Reproduce, word for word, the lines in the material below starting with the one that has "F37Q among target L13, D62, T64 and W142." and going on through the one that has "L24F, in helix". Leave out all pictures.

───── Provided material ─────

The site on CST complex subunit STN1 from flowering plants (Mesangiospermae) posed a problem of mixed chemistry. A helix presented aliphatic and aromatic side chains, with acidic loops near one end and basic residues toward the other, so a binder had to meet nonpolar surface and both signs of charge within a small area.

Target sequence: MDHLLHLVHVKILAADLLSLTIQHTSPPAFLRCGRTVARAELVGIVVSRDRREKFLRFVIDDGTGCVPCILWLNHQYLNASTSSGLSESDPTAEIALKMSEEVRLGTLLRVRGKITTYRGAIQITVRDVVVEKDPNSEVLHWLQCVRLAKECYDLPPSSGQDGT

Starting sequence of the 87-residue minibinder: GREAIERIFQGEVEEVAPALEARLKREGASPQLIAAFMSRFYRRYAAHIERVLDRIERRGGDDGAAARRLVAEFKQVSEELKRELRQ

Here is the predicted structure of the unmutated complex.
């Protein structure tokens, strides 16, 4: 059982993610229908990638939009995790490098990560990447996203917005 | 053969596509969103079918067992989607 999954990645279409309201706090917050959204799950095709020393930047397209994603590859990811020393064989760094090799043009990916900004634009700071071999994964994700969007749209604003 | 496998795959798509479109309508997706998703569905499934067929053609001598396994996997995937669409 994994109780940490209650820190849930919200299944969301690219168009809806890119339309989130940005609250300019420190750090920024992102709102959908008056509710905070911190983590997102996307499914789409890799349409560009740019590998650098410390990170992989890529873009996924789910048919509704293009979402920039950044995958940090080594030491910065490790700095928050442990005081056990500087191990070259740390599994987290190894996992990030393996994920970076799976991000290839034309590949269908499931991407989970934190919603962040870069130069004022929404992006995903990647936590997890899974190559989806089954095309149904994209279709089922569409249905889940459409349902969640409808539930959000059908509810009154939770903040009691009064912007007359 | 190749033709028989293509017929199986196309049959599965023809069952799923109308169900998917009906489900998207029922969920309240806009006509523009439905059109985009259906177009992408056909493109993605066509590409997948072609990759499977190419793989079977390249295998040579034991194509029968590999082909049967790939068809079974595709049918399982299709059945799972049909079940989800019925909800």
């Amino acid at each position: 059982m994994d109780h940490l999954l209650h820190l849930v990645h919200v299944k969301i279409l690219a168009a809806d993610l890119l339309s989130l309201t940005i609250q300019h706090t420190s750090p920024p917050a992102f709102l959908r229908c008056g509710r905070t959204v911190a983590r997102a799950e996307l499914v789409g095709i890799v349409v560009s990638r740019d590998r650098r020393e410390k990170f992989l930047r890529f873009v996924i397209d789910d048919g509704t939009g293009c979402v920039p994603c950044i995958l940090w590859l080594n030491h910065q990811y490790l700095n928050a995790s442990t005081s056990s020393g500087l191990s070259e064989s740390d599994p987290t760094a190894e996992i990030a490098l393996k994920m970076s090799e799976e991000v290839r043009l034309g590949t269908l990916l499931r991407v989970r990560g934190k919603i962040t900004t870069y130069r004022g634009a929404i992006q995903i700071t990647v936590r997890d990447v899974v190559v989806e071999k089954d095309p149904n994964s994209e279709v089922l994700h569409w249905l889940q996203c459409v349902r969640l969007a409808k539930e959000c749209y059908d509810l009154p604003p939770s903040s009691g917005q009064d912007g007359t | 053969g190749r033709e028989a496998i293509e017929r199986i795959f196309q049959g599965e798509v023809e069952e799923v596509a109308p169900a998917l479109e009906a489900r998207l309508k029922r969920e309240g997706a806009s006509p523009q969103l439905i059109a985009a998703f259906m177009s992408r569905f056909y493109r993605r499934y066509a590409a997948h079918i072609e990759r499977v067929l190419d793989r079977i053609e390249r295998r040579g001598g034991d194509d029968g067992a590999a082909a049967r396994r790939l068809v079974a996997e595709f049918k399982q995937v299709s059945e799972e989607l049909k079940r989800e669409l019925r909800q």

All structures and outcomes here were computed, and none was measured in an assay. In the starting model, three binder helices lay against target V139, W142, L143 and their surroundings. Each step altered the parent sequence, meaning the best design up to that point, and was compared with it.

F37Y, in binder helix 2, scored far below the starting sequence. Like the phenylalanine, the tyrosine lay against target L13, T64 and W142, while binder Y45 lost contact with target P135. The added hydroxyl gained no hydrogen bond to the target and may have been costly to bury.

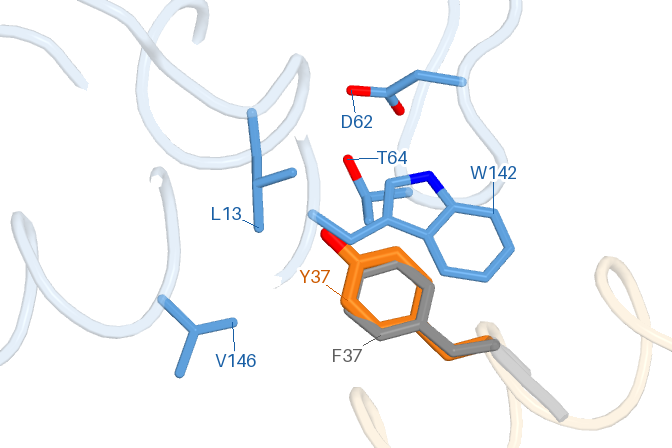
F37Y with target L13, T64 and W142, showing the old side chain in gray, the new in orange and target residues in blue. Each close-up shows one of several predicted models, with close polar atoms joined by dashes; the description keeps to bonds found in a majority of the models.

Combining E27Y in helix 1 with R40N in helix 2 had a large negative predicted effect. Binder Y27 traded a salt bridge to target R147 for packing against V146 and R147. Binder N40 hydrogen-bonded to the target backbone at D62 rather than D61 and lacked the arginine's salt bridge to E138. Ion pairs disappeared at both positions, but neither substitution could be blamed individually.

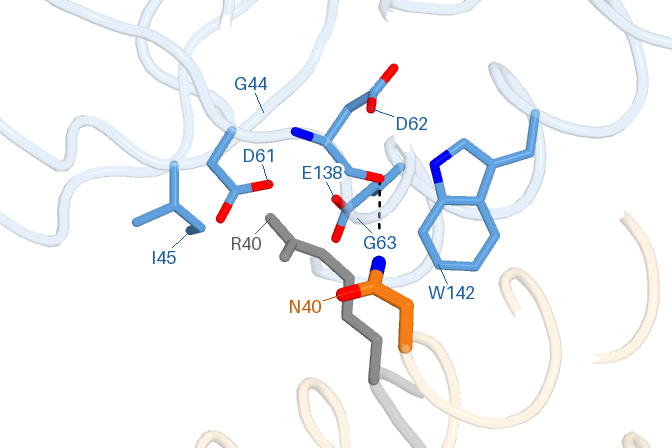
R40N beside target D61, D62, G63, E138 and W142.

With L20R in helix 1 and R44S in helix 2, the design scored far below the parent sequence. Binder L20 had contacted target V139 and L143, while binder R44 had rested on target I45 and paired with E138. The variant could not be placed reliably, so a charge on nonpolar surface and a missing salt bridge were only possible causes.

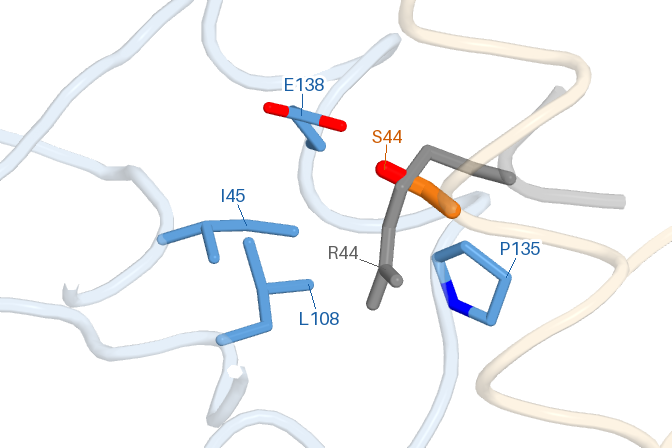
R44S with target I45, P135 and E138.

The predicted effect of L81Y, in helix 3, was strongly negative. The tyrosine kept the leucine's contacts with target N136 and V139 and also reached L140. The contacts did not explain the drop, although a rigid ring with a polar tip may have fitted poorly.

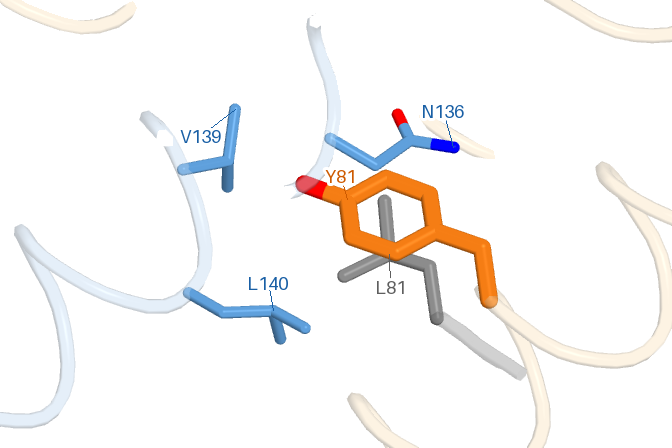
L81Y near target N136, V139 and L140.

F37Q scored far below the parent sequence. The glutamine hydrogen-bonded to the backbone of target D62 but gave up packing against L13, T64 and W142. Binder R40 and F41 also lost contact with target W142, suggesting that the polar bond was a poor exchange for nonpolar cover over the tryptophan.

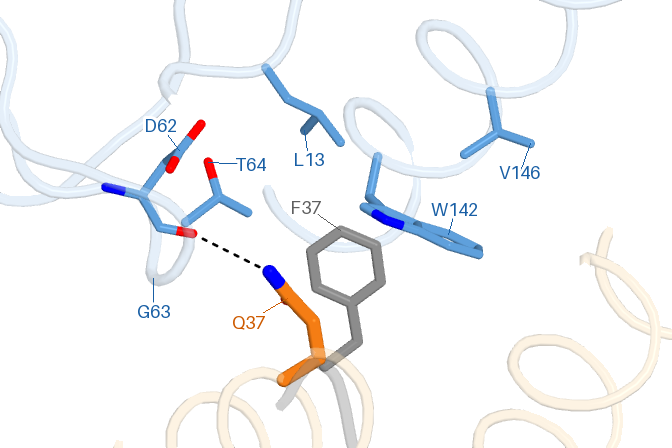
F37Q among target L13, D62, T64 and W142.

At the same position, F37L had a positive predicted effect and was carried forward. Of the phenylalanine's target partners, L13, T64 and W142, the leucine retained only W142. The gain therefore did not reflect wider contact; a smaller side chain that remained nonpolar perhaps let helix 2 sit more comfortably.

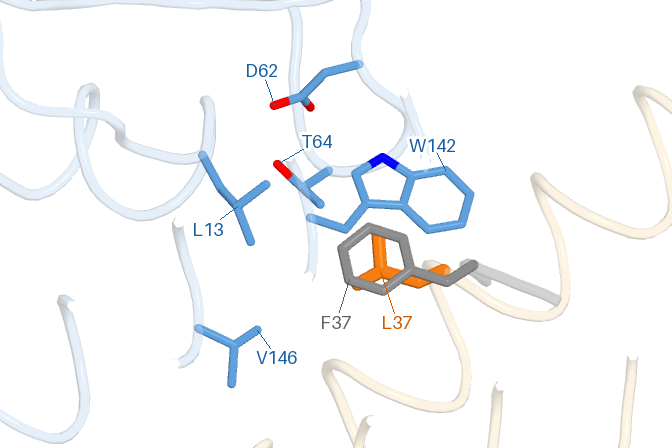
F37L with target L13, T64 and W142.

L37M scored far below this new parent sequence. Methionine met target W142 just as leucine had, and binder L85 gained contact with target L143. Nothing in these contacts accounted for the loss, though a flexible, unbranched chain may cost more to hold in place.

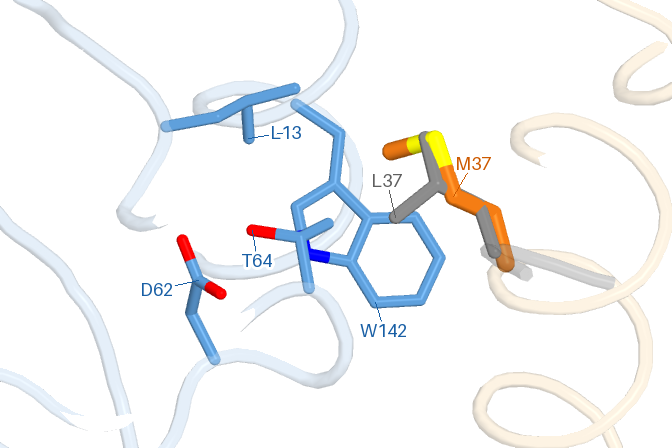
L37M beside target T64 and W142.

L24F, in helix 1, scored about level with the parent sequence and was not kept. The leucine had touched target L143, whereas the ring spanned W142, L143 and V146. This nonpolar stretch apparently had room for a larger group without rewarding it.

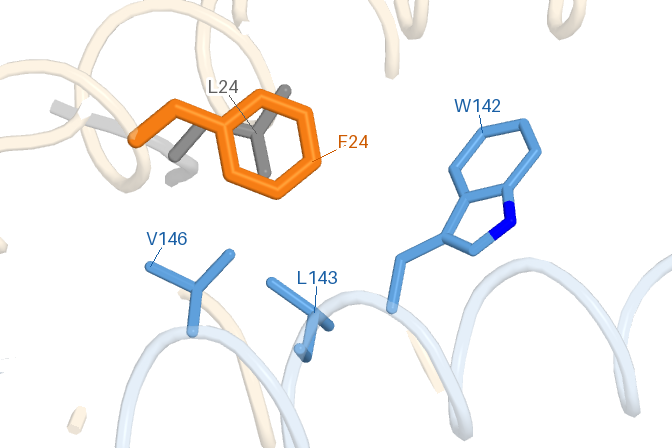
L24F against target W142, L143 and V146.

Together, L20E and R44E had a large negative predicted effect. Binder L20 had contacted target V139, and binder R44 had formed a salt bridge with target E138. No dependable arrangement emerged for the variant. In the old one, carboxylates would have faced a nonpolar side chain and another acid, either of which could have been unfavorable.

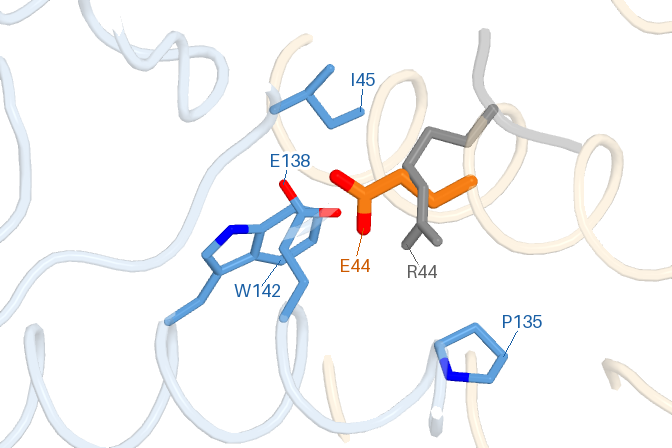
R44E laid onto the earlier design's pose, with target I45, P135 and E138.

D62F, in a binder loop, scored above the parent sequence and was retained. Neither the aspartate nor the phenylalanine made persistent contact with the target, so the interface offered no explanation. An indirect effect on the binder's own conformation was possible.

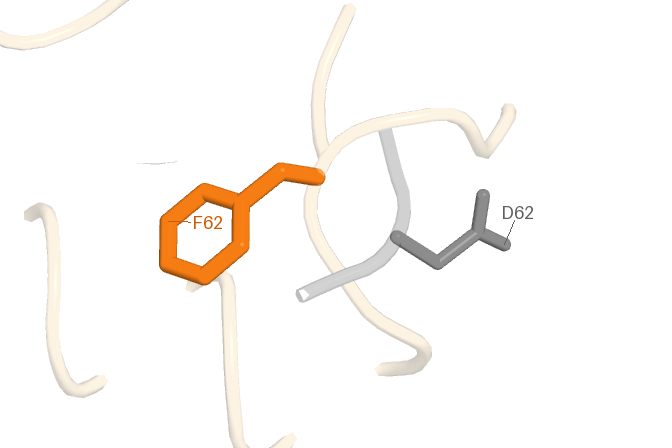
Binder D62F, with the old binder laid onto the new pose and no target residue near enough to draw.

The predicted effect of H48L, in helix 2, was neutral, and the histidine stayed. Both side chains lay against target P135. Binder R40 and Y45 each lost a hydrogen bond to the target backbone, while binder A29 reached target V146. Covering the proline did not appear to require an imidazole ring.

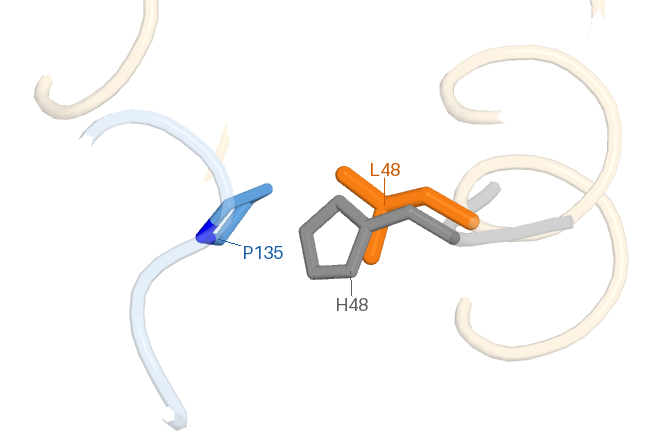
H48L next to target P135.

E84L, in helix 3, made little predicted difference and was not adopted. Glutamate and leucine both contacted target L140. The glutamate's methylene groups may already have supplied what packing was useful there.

─────
───── Provided material ─────

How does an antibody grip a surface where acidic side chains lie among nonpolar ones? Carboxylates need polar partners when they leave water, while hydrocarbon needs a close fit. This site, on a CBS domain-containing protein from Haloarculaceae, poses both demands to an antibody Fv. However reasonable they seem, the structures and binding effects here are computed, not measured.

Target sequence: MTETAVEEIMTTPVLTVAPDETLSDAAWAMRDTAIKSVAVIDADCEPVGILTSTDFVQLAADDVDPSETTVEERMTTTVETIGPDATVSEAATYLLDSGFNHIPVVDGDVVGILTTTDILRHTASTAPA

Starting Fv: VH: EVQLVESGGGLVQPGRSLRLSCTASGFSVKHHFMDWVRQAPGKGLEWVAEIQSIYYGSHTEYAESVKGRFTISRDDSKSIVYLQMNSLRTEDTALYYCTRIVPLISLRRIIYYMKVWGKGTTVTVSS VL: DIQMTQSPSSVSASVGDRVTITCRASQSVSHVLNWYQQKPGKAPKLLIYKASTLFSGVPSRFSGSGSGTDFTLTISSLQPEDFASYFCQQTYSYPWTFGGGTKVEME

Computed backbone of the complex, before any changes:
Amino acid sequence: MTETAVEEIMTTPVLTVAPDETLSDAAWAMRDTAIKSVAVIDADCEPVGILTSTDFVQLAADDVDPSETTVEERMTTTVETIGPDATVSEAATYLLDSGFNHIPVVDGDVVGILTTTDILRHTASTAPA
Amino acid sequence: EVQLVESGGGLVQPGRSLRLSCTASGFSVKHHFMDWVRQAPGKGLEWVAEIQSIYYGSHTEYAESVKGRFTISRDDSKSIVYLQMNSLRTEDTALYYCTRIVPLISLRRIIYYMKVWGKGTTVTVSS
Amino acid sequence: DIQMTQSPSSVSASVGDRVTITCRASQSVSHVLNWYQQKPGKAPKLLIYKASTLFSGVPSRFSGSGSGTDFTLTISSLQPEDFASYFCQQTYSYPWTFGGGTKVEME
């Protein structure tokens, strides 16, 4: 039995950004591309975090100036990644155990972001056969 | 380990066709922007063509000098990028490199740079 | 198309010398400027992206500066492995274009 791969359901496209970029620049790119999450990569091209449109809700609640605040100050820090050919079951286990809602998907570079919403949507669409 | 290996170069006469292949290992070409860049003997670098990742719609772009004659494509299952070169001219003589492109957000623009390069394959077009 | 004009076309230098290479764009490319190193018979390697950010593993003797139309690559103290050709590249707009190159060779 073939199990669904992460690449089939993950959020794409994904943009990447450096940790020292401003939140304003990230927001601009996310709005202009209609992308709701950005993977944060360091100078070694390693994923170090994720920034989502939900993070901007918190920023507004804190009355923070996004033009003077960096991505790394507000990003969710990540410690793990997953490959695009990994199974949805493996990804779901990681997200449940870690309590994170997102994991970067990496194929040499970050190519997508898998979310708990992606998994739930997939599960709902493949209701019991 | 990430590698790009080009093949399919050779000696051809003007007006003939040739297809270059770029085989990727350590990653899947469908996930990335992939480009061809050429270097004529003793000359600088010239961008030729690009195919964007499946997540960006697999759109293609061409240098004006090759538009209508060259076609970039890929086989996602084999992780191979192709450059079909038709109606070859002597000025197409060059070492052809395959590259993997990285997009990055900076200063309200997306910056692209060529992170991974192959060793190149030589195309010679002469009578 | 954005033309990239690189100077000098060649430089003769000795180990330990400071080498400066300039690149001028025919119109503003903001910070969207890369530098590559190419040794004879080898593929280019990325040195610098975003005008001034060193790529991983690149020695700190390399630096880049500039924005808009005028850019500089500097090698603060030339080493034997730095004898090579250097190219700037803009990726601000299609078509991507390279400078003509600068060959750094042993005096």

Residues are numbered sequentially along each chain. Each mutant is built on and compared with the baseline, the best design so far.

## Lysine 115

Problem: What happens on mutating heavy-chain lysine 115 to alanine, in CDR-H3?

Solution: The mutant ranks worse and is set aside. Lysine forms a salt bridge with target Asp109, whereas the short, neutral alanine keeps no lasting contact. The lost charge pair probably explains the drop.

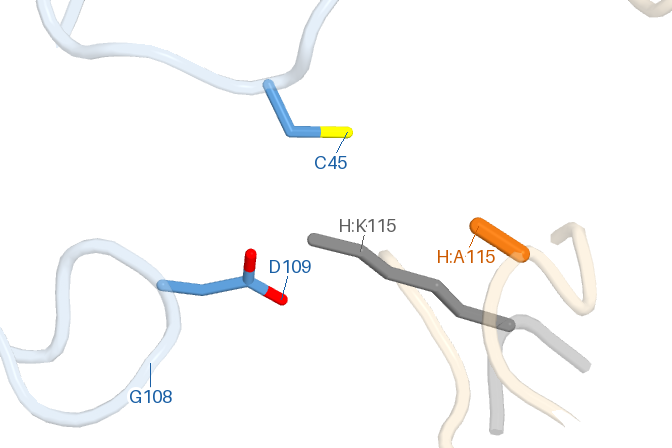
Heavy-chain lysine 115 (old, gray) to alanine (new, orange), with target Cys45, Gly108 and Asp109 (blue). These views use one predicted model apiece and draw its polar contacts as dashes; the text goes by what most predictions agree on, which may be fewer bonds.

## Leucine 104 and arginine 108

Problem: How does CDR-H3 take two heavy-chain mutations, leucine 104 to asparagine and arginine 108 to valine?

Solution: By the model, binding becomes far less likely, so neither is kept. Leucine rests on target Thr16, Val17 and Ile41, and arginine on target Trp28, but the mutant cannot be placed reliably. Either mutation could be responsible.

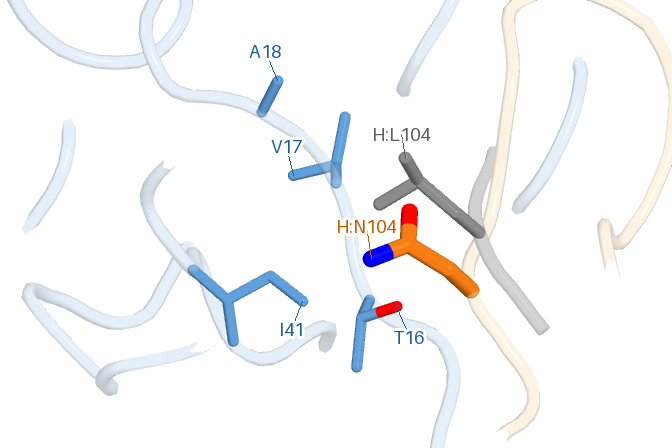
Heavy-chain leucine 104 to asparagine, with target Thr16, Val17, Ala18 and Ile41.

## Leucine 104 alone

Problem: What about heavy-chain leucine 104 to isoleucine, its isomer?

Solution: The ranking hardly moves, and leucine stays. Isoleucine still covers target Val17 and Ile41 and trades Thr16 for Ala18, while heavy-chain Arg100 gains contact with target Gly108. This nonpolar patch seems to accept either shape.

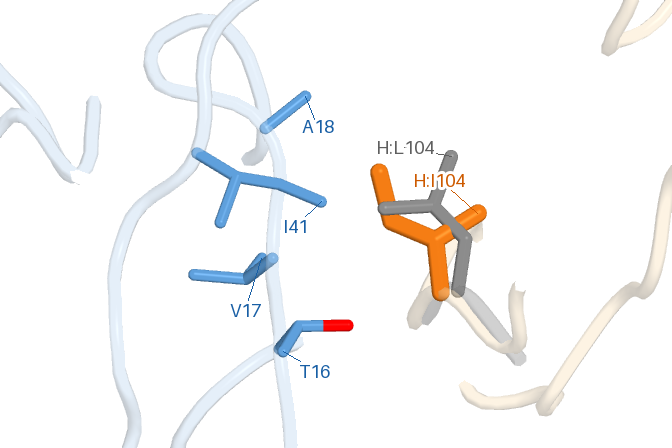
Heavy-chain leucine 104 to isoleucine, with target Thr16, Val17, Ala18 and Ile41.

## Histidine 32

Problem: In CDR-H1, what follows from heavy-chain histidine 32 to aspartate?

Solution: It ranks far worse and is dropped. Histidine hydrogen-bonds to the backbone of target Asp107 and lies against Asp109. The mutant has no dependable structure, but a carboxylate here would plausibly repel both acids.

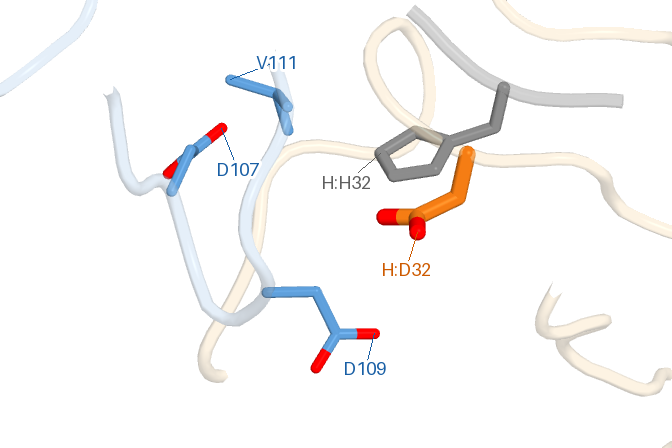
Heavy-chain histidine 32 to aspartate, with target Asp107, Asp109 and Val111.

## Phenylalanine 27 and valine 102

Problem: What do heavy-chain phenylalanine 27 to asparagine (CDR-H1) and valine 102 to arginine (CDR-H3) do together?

─────

Exercise output
F37Q among target L13, D62, T64 and W142.

At the same position, F37L had a positive predicted effect and was carried forward. Of the phenylalanine's target partners, L13, T64 and W142, the leucine retained only W142. The gain therefore did not reflect wider contact; a smaller side chain that remained nonpolar perhaps let helix 2 sit more comfortably.

F37L with target L13, T64 and W142.

L37M scored far below this new parent sequence. Methionine met target W142 just as leucine had, and binder L85 gained contact with target L143. Nothing in these contacts accounted for the loss, though a flexible, unbranched chain may cost more to hold in place.

L37M beside target T64 and W142.

L24F, in helix 1, scored about level with the parent sequence and was not kept. The leucine had touched target L143, whereas the ring spanned W142, L143 and V146. This nonpolar stretch apparently had room for a larger group without rewarding it.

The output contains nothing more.